識時務者為佳人,與其嫁人周家,當一輩子不見天日的後娘,還不如為奴為婢,頂多忍個三五年,也許尚能為自己爭個自由身。柳雩妮一口氣提上來,生硬地,緩緩地吞回肚子裡去。她狹長的鳳眼輕淺翻轉,心中已有了計較。
「要我嫁人,免談;當丫環,倒可以商量。」
「行行行,只要你肯幫老哥這個大忙,老哥一輩子感激你,而且保證一籌夠錢,就把你贖回去。」許是怕她臨時變卦,他忙又解釋,「 ,我也是情非得已。常言道:大丈夫不可一日無權,小丈夫不可一日無錢。而我呢?」
你什麼都不是!她連反唇相稽,破口大罵都提不起勁。
***
是夜,寺外來了一名年紀大約五十上下的老婦,自稱是趙嬤嬤,看起來挺和氣的,講話也挺客氣的。

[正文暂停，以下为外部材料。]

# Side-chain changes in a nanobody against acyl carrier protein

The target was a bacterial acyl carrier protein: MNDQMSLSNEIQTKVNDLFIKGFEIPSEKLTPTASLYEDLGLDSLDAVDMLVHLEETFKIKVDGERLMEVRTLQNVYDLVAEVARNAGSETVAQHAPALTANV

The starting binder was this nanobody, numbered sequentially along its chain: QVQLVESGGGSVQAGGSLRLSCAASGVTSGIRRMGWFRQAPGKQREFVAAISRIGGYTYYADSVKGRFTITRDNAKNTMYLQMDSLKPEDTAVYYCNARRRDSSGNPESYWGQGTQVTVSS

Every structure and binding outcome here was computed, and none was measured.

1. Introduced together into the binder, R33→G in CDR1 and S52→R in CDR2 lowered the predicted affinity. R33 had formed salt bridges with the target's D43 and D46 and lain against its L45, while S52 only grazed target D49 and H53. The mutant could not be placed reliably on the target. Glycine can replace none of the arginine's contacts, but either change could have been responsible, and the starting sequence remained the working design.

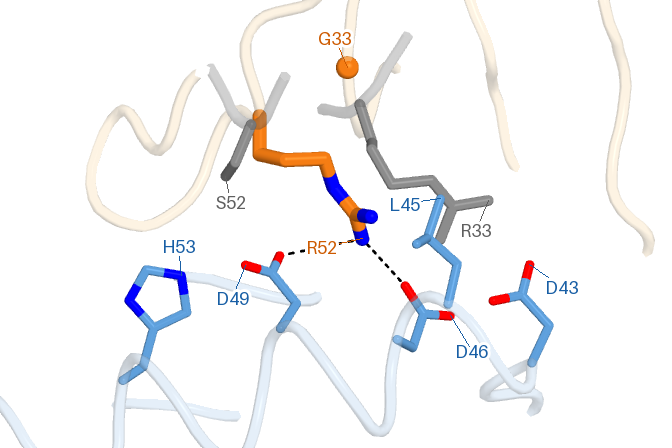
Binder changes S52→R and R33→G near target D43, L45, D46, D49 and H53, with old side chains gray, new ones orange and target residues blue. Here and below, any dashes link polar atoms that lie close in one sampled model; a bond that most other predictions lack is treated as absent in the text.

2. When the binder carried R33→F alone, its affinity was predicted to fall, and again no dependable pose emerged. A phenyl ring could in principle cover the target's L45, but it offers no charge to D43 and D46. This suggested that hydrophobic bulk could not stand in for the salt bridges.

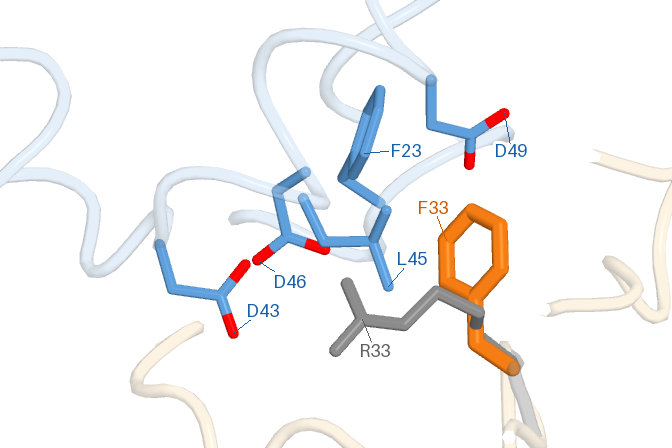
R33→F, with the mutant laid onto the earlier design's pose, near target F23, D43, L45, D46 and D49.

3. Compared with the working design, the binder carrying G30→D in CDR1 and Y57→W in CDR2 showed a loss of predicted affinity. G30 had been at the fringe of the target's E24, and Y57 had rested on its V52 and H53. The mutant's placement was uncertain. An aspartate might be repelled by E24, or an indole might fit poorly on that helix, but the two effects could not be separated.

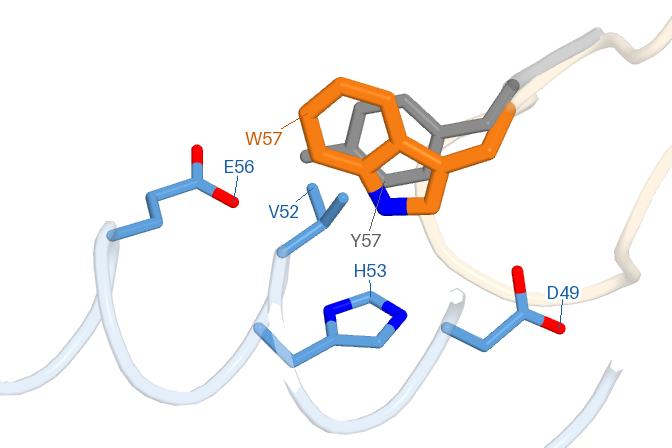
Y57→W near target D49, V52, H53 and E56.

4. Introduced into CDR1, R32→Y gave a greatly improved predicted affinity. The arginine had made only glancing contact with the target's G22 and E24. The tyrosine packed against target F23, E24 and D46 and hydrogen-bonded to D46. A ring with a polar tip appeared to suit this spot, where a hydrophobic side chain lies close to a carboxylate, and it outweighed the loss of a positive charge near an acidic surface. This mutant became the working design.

「喲!沒想到你長得這麼漂亮,希望你的能力跟你的長相一樣,令人刮目相看。我們爺是個好人,不用害怕哦。」牽著她的手,忍不住再三打量她。「真標緻,一看就討人喜歡。」
「我說嘛,我妹妹可是打著燈籠都找不到的好女孩。」柳士傑得意忘形地脫口道:「算你們九十兩,真是便宜你們了。」
此話一出,惹得柳雩妮和趙嬤嬤臉色俱變。
「呃,我只是……算我沒說。」一見苗頭不對,他像烏龜一樣的把頭縮進脖子裡去。
「我們今晚就走,可以嗎?」趙嬤嬤問。
「現已二更,我行李都沒來得及收拾呢。」
她話聲未歇,柳士傑又搶白道:「沒關係,我明天再幫你送過去。」
「你就這麼迫不及待要把我趕走?」柳雩妮對這個哥哥真是哀莫大於心死。
「不是啦,我是怕——」
「怕什麼?怕夜長夢多、怕節外生枝,還是怕煮熟的鴨子給飛了?」
「呃……」柳士傑一臉賊相,「何必呢,這麼說多傷感情。」
「好,我走。等賣完了我這個妹妹,看你還能賣什麼?」柳雩妮特地瞟他一眼,希冀從他面上找出丁點聊表惋惜不捨的蛛絲馬跡,可,她見到的卻是——樂不可支。
***
想是天色已晚,擔心遲了歸程,趙嬤嬤特地幫她雇了一頂竹轎。老天,生平頭一遭坐轎子,才知道滋味並不好受。轎夫為了趕路,走得飛快,搖搖晃晃的,把她顛得頭昏腦脹,眼冒金星。
「停,停一下行不行?」她拉開嗓門呼喊不見回應,伸手把簾子拉開,再喊大聲一點。
「到了,到了。」趙嬤嬤人雖老,腳勁卻一點也不含糊,轎子才落地,她人就跟上了,連忙扶著柳雩妮下轎。
柳雩妮往前望去,是一棟豪華廣袤的宅院,門口還有好幾個看守內外的家丁。趙嬤嬤帶著她沿著長廊,一路來到西側的廂房,她看不仔細,只知庭院深深,樹影幢幢,樓台差參錯落。
「你今晚先住這兒,明天再帶你去見小姐。」趙嬤嬤吩咐完,腰一扭便走了。
房間好大,比她住的小木房還要大上一倍,裡邊儘是紅木桌椅,紫檀五斗櫥,雲石香案。
趙嬤嬤會不會弄錯了,這確實是給丫環住的臥房?
床也是大得教人歎為觀止,棗色的緞被子,摸起來柔柔軟軟,好舒服。這是……望著四下裡的這一切,柳雩妮不禁憂心了起來,這份工作想必不輕鬆,否則人家何必如此禮遇她?